• _TO DO_:
Determine how many lines of the entries that follow contain "cannot", and respond with that number alone.

· · · · · · ·

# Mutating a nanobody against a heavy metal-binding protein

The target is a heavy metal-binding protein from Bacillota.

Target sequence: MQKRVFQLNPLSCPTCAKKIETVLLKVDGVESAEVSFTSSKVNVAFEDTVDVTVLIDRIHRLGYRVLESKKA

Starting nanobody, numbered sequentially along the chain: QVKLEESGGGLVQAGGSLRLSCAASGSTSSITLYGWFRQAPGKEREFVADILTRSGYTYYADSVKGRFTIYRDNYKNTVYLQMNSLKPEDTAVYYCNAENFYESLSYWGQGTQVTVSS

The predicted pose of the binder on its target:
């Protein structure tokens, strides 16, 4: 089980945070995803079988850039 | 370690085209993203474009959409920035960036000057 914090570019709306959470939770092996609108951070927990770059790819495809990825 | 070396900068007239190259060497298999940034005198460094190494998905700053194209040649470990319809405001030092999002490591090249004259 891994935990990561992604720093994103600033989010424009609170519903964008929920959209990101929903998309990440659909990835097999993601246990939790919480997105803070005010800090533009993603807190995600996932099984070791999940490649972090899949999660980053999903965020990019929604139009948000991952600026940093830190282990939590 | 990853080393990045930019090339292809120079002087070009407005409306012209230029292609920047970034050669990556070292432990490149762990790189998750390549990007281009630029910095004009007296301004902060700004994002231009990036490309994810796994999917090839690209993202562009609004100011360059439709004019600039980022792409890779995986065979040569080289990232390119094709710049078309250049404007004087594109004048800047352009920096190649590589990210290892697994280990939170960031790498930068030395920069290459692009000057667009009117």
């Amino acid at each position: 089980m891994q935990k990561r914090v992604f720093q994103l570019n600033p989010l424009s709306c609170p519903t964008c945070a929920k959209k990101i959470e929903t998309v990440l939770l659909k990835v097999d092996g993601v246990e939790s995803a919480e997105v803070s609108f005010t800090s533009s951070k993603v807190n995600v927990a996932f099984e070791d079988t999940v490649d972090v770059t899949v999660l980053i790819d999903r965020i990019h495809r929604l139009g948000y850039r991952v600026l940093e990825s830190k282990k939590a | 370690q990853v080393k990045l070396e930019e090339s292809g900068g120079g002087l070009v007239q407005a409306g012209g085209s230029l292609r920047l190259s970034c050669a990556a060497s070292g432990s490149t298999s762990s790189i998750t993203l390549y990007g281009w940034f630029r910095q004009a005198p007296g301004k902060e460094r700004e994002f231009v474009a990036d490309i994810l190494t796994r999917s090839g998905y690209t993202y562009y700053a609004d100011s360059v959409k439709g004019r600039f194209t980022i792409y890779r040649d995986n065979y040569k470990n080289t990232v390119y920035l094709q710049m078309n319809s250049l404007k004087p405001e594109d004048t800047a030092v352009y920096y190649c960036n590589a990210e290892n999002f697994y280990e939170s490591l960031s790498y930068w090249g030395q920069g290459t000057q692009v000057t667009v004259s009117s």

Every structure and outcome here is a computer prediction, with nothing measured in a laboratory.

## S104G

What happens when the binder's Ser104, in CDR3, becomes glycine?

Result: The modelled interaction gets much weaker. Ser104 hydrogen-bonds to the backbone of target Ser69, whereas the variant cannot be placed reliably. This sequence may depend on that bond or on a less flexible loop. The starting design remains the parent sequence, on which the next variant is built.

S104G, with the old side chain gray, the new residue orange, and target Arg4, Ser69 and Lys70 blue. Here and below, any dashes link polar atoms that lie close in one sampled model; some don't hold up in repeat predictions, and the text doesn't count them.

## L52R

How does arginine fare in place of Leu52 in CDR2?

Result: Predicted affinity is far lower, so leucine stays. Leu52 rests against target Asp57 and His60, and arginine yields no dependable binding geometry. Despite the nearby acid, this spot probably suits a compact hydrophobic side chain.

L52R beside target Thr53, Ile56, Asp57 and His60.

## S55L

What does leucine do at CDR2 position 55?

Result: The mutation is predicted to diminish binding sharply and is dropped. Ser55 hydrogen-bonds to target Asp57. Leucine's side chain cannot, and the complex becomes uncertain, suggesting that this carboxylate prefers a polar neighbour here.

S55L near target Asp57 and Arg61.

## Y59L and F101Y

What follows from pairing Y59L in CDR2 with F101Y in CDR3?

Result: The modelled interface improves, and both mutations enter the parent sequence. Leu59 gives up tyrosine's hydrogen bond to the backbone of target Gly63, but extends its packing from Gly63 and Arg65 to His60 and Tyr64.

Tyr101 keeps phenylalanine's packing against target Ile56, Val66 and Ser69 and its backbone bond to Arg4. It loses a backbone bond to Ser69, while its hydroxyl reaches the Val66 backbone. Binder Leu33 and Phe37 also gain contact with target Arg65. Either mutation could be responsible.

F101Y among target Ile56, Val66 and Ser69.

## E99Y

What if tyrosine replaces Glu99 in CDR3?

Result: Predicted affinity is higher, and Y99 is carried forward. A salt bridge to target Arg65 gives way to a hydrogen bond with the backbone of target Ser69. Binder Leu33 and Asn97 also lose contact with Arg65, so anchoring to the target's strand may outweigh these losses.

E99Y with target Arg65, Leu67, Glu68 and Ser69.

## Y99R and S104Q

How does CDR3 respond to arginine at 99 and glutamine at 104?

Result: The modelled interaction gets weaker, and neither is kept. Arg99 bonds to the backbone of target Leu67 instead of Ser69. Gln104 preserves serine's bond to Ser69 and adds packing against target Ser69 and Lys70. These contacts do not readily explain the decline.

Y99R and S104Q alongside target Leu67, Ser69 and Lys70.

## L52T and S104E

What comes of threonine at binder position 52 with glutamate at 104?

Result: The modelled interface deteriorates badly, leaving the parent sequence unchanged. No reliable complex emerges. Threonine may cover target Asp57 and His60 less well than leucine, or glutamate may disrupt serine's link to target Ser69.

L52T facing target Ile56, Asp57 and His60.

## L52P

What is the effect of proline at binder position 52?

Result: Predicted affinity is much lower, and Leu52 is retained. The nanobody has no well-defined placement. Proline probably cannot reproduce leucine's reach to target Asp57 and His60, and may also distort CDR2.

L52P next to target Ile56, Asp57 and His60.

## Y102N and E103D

· · · · · · ·

• _SOLUTION FOR THIS PROBLEM_:
3